**Activity**
Needed from the data below: every line from the one with "# Side-chain changes" up to and including the one with "Folding the sequences", repeated exactly and with nothing else.

━━ Data for this exercise ━━

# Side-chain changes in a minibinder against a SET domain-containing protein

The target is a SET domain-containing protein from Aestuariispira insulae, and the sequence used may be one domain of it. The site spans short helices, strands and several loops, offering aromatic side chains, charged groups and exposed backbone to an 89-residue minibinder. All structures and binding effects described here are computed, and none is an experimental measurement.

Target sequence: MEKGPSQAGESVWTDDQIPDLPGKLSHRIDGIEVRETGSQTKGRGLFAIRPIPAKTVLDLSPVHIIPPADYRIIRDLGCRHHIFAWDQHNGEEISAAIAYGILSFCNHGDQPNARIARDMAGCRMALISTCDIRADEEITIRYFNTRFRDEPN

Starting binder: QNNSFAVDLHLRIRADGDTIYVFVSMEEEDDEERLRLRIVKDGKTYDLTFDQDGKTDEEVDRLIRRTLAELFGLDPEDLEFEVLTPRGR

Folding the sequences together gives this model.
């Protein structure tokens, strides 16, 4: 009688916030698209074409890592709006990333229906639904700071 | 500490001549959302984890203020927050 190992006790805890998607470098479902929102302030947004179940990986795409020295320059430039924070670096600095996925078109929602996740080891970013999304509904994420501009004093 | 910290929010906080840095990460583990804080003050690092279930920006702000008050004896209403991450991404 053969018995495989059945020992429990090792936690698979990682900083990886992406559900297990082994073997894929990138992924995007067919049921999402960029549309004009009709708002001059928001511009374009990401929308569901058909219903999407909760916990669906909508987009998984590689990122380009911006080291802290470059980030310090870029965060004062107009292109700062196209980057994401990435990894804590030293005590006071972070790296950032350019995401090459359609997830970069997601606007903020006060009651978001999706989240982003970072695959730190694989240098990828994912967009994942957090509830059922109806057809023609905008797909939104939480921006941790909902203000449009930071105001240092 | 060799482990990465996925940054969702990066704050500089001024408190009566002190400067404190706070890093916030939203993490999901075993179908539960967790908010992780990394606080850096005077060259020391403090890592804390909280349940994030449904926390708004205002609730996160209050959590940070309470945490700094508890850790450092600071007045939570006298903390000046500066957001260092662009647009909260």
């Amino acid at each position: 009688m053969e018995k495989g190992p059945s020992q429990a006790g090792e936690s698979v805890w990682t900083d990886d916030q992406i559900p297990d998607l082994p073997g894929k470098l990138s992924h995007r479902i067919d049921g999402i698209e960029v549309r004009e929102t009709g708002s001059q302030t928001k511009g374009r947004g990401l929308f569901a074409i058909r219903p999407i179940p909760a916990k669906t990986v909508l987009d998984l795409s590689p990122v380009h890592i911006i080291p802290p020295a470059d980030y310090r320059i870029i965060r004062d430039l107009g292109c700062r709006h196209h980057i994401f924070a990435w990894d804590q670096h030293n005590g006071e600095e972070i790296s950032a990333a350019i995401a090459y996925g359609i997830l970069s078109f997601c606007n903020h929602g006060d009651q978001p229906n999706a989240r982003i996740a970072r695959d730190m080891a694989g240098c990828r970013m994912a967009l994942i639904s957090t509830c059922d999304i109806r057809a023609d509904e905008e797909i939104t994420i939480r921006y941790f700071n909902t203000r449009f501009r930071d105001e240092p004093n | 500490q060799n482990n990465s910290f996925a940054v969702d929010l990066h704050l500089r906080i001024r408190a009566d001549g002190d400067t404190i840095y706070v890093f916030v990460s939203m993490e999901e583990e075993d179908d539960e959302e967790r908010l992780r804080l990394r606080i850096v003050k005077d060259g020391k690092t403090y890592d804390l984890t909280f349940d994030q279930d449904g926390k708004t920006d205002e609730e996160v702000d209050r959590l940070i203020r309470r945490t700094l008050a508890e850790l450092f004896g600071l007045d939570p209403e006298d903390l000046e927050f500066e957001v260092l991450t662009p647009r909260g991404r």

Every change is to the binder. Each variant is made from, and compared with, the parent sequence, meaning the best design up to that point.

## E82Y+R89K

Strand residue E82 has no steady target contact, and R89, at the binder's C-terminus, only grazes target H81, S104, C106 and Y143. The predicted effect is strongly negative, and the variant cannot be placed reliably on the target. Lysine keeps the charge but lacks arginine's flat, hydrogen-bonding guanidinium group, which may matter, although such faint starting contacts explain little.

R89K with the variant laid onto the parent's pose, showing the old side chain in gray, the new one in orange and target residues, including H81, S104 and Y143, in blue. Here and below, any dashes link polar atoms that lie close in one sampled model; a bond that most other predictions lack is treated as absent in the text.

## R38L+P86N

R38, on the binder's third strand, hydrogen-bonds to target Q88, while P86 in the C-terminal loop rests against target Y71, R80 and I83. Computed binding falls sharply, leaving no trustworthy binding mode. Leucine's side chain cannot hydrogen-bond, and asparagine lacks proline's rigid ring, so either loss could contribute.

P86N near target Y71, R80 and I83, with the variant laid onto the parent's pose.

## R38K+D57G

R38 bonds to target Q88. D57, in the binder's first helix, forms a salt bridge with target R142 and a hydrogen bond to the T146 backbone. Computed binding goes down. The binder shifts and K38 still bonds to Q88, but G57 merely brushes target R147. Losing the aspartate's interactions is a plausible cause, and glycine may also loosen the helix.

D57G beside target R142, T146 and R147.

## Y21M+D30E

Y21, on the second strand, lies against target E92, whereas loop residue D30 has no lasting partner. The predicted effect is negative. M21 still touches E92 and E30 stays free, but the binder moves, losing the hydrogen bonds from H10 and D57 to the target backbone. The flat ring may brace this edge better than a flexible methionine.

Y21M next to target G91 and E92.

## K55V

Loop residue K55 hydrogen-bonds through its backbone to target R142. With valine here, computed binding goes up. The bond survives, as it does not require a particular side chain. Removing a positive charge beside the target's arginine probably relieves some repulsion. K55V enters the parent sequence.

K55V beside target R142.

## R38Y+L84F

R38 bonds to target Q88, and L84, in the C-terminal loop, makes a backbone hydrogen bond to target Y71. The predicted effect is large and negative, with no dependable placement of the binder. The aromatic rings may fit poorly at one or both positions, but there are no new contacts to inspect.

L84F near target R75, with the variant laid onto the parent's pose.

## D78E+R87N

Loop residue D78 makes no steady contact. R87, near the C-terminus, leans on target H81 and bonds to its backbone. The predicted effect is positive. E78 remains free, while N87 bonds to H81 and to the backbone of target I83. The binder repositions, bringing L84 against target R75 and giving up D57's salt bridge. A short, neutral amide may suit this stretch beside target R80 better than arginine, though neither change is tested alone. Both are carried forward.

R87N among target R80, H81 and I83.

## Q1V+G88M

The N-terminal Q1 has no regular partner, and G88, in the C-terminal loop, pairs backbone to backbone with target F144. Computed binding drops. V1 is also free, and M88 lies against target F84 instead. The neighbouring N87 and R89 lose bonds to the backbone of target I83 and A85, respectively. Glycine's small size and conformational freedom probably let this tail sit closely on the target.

━━━
━━ Data for this exercise ━━

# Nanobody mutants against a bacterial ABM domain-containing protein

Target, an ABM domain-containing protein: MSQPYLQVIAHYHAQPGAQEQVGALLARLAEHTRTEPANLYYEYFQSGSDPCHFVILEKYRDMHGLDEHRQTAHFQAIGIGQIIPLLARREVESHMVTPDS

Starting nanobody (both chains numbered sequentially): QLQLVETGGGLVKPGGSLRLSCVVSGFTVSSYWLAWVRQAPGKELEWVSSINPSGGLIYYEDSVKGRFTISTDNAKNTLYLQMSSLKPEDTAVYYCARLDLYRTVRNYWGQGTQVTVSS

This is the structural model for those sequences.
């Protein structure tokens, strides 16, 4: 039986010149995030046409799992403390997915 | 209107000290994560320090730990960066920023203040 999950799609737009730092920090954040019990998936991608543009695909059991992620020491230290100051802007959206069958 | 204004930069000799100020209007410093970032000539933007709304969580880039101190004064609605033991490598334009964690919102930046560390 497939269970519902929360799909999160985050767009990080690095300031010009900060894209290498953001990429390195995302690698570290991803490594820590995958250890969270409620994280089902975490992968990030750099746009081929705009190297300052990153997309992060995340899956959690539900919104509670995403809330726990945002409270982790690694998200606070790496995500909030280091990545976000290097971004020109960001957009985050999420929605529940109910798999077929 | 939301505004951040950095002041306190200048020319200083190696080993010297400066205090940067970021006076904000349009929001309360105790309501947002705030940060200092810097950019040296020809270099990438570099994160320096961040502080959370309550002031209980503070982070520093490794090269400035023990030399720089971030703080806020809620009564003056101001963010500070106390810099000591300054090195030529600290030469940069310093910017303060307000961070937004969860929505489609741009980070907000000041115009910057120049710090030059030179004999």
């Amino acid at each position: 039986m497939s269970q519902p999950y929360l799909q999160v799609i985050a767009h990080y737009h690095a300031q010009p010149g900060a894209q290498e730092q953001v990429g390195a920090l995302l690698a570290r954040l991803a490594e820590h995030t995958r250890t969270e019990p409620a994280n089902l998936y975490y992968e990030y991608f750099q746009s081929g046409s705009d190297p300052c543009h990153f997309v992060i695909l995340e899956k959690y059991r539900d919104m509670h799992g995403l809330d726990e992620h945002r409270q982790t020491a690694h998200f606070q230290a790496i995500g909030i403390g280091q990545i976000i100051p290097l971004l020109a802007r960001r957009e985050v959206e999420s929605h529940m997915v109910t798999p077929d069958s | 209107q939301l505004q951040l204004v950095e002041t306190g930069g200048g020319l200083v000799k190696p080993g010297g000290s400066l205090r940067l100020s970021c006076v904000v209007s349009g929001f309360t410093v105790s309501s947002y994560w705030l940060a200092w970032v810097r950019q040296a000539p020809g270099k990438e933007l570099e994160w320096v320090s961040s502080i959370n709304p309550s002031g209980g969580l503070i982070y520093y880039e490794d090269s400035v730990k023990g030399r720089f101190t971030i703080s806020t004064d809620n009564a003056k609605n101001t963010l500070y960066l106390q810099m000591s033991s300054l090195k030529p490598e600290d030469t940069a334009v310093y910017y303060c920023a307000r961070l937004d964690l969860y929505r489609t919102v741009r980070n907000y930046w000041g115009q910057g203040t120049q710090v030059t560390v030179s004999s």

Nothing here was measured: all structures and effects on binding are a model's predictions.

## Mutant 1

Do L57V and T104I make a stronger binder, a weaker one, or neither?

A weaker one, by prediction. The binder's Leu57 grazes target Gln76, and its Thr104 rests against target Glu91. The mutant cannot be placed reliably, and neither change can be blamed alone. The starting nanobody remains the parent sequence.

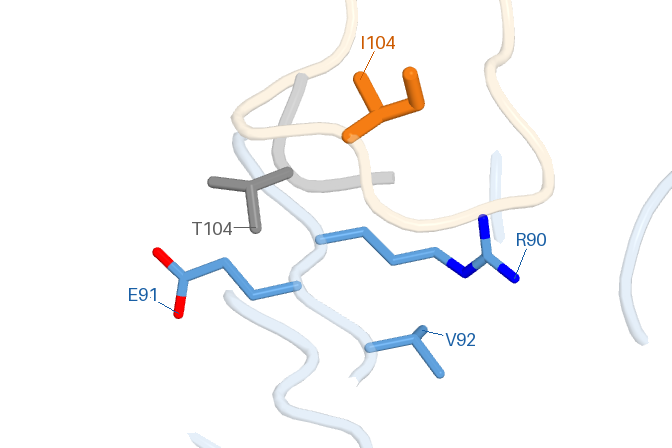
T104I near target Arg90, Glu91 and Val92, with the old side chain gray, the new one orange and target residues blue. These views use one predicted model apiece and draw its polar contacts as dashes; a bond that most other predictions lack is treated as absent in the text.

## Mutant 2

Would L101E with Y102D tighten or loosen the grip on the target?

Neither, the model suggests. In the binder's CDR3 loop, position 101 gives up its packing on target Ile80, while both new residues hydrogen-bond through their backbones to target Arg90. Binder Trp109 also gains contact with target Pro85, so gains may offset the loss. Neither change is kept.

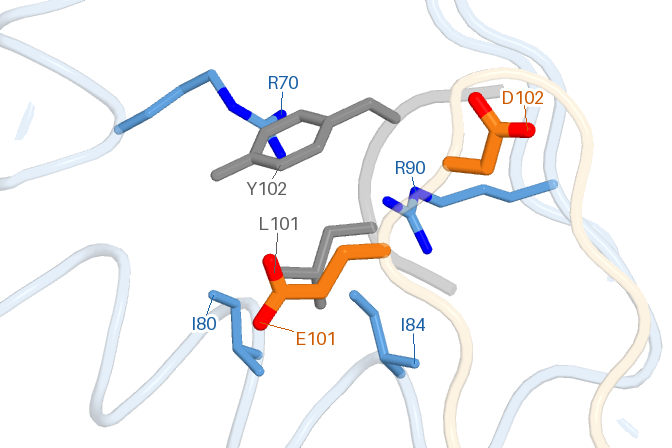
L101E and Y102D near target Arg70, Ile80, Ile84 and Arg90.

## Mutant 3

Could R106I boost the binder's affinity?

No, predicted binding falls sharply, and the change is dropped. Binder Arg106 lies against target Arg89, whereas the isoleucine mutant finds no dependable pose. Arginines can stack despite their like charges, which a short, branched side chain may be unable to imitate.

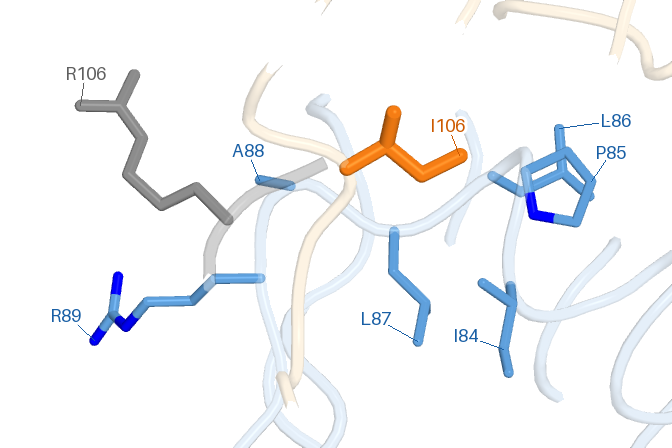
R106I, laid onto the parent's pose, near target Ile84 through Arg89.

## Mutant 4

━━━

**Answer for the task**
# Side-chain changes in a minibinder against a SET domain-containing protein

The target is a SET domain-containing protein from Aestuariispira insulae, and the sequence used may be one domain of it. The site spans short helices, strands and several loops, offering aromatic side chains, charged groups and exposed backbone to an 89-residue minibinder. All structures and binding effects described here are computed, and none is an experimental measurement.

Target sequence: MEKGPSQAGESVWTDDQIPDLPGKLSHRIDGIEVRETGSQTKGRGLFAIRPIPAKTVLDLSPVHIIPPADYRIIRDLGCRHHIFAWDQHNGEEISAAIAYGILSFCNHGDQPNARIARDMAGCRMALISTCDIRADEEITIRYFNTRFRDEPN

Starting binder: QNNSFAVDLHLRIRADGDTIYVFVSMEEEDDEERLRLRIVKDGKTYDLTFDQDGKTDEEVDRLIRRTLAELFGLDPEDLEFEVLTPRGR

Folding the sequences together gives this model.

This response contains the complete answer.